REQUIREMENT:
Although the data below holds other lines too, output only those from the line with "# Mutating a" up to and including the line with "This is the", exactly as they appear.

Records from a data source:
--------------------------------------------------

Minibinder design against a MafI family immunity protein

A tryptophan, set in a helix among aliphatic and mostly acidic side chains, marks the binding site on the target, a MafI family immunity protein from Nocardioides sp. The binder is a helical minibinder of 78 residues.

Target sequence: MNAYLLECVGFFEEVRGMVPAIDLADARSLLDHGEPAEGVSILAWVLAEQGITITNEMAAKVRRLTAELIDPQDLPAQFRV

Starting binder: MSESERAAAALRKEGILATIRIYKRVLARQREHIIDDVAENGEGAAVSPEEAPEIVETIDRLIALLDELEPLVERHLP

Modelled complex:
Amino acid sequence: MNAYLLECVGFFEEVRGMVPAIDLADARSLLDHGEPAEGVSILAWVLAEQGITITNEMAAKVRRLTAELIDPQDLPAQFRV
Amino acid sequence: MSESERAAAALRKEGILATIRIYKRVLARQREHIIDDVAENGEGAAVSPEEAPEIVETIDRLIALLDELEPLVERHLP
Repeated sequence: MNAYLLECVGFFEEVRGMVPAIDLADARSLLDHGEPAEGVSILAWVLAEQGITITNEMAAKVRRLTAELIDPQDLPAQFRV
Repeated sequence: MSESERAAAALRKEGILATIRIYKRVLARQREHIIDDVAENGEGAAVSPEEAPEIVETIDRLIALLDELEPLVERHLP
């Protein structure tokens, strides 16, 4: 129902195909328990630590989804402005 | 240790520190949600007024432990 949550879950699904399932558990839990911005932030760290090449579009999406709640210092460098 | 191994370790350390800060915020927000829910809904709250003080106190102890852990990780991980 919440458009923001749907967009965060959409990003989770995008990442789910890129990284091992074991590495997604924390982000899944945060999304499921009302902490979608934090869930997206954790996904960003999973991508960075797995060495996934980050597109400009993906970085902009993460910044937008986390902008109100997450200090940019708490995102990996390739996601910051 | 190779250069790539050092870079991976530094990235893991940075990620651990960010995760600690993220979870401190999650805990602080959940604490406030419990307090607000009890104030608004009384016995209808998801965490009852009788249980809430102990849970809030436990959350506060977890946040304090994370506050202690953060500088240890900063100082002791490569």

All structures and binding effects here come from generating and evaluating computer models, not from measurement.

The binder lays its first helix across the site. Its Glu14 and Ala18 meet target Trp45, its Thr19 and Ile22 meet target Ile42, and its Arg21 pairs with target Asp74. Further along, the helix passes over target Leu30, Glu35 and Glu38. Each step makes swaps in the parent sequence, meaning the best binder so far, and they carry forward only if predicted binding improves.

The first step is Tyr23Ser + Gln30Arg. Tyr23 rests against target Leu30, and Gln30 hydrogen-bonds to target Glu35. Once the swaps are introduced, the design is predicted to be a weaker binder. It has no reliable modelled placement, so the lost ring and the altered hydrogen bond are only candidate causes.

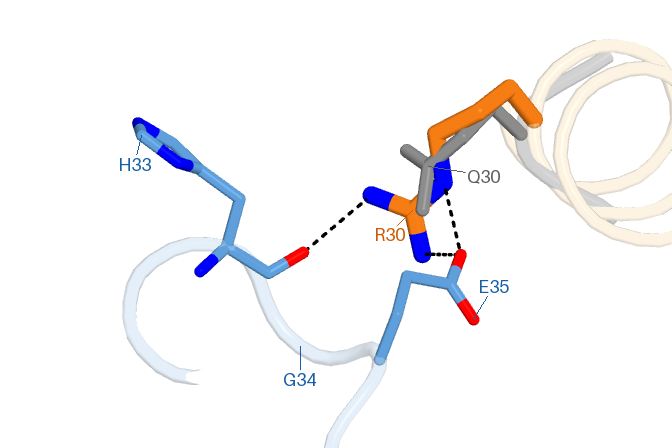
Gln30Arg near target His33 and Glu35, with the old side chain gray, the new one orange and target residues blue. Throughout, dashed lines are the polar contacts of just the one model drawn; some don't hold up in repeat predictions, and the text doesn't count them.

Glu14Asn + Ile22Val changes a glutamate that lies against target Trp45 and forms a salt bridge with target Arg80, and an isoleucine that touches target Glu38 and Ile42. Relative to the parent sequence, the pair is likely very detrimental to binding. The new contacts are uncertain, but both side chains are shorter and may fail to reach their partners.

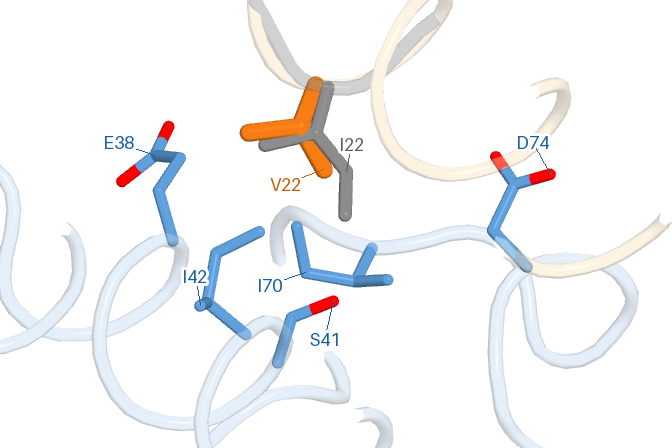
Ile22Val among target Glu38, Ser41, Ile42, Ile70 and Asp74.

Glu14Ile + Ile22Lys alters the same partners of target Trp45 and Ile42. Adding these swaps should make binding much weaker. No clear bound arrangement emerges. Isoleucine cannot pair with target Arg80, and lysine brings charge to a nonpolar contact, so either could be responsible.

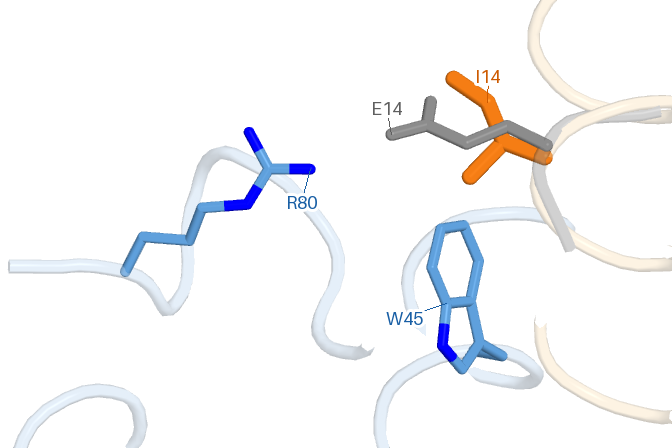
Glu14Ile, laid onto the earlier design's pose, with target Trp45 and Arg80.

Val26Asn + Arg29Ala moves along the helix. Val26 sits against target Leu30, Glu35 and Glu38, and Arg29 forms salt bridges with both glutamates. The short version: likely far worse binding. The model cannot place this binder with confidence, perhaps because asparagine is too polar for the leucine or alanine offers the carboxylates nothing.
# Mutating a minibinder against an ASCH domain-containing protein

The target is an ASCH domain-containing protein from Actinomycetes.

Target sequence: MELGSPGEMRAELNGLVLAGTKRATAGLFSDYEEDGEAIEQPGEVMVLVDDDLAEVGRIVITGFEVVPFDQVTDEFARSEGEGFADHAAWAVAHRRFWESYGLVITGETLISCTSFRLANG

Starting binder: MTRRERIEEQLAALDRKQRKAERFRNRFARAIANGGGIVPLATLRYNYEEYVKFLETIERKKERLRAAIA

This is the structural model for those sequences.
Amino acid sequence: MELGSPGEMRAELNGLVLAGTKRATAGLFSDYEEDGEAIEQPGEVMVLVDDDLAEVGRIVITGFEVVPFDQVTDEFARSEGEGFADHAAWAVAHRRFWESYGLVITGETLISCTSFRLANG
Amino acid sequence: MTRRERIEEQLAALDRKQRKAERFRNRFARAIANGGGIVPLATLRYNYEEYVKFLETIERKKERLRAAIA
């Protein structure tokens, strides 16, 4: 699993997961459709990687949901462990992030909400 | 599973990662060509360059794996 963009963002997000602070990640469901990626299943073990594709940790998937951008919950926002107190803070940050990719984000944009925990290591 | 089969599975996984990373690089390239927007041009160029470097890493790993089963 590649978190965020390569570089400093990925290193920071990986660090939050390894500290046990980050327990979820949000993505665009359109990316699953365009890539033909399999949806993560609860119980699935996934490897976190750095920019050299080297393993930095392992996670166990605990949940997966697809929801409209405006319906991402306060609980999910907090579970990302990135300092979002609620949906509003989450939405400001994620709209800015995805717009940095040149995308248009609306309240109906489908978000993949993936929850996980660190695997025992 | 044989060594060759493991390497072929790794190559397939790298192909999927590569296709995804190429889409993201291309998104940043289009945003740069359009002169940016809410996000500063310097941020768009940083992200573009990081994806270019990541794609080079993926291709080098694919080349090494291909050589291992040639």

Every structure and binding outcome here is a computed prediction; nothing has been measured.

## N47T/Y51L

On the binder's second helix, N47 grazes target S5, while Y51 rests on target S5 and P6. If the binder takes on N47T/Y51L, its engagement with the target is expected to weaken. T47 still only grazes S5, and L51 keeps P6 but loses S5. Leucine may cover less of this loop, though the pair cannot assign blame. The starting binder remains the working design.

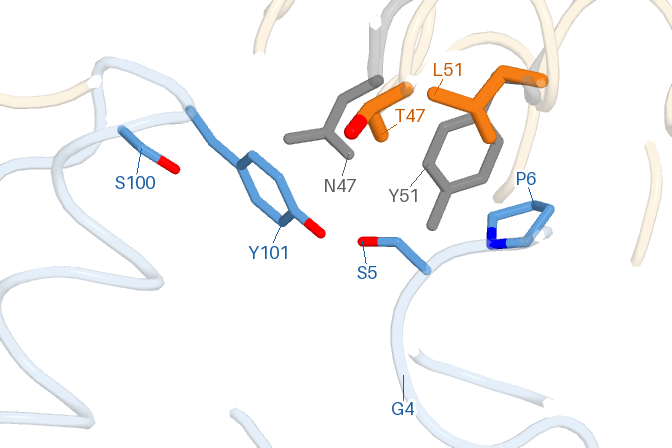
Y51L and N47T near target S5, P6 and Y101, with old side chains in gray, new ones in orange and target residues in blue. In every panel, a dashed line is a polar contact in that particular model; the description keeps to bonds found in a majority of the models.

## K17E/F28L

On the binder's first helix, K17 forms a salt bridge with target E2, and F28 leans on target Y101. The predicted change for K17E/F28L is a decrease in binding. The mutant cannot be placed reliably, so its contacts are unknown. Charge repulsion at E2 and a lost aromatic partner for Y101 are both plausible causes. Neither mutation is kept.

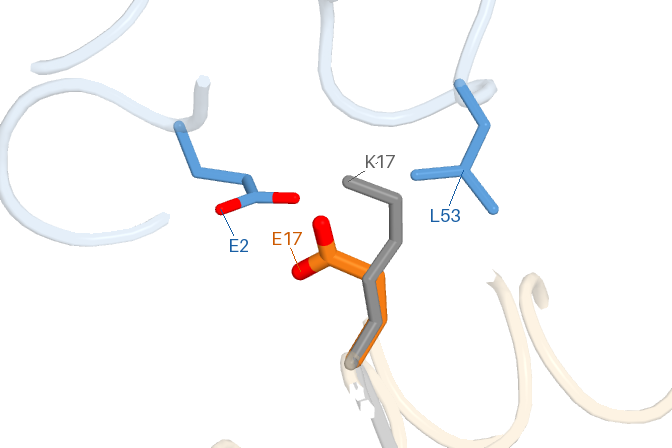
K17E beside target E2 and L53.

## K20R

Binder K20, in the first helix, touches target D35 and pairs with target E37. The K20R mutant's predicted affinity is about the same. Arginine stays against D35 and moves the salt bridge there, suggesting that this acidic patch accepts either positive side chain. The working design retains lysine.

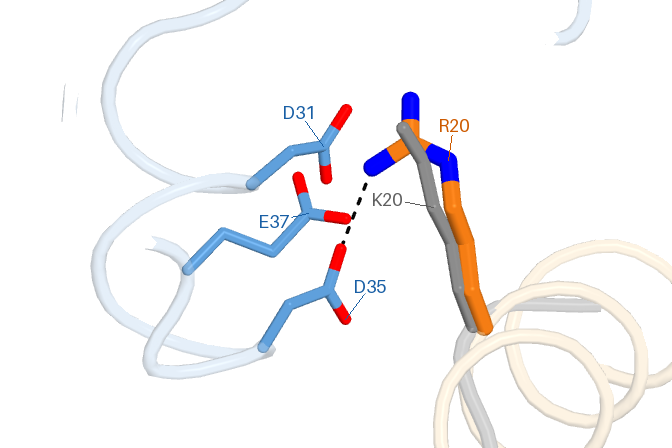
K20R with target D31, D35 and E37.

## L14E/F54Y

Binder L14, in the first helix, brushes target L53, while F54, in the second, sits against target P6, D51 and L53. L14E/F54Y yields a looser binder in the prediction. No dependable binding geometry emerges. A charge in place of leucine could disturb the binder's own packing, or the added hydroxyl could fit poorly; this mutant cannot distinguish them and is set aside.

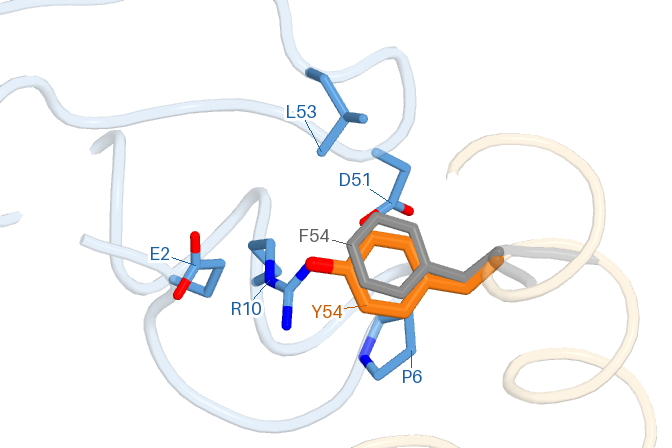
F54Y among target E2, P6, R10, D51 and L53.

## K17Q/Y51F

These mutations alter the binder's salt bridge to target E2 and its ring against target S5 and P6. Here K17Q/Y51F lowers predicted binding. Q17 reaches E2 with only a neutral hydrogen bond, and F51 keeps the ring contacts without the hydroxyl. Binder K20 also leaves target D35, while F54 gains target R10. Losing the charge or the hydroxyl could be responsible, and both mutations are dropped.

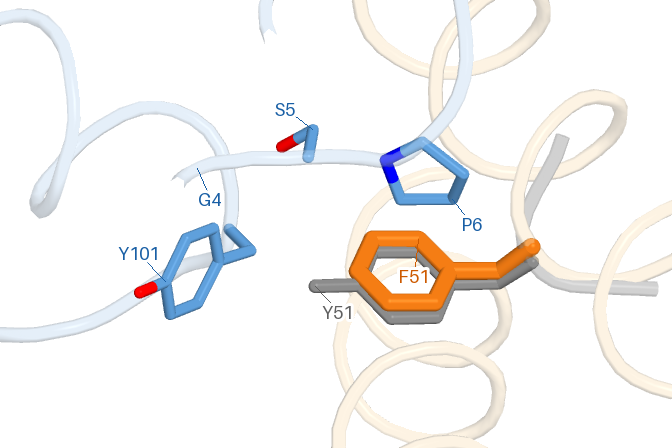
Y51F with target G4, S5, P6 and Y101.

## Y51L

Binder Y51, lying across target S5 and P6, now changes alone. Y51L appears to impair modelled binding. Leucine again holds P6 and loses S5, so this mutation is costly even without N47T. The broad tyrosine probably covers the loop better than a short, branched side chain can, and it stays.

--------------------------------------------------

REPLY TO THE EXERCISE:
# Mutating a minibinder against an ASCH domain-containing protein

The target is an ASCH domain-containing protein from Actinomycetes.

Target sequence: MELGSPGEMRAELNGLVLAGTKRATAGLFSDYEEDGEAIEQPGEVMVLVDDDLAEVGRIVITGFEVVPFDQVTDEFARSEGEGFADHAAWAVAHRRFWESYGLVITGETLISCTSFRLANG

Starting binder: MTRRERIEEQLAALDRKQRKAERFRNRFARAIANGGGIVPLATLRYNYEEYVKFLETIERKKERLRAAIA

This is the structural model for those sequences.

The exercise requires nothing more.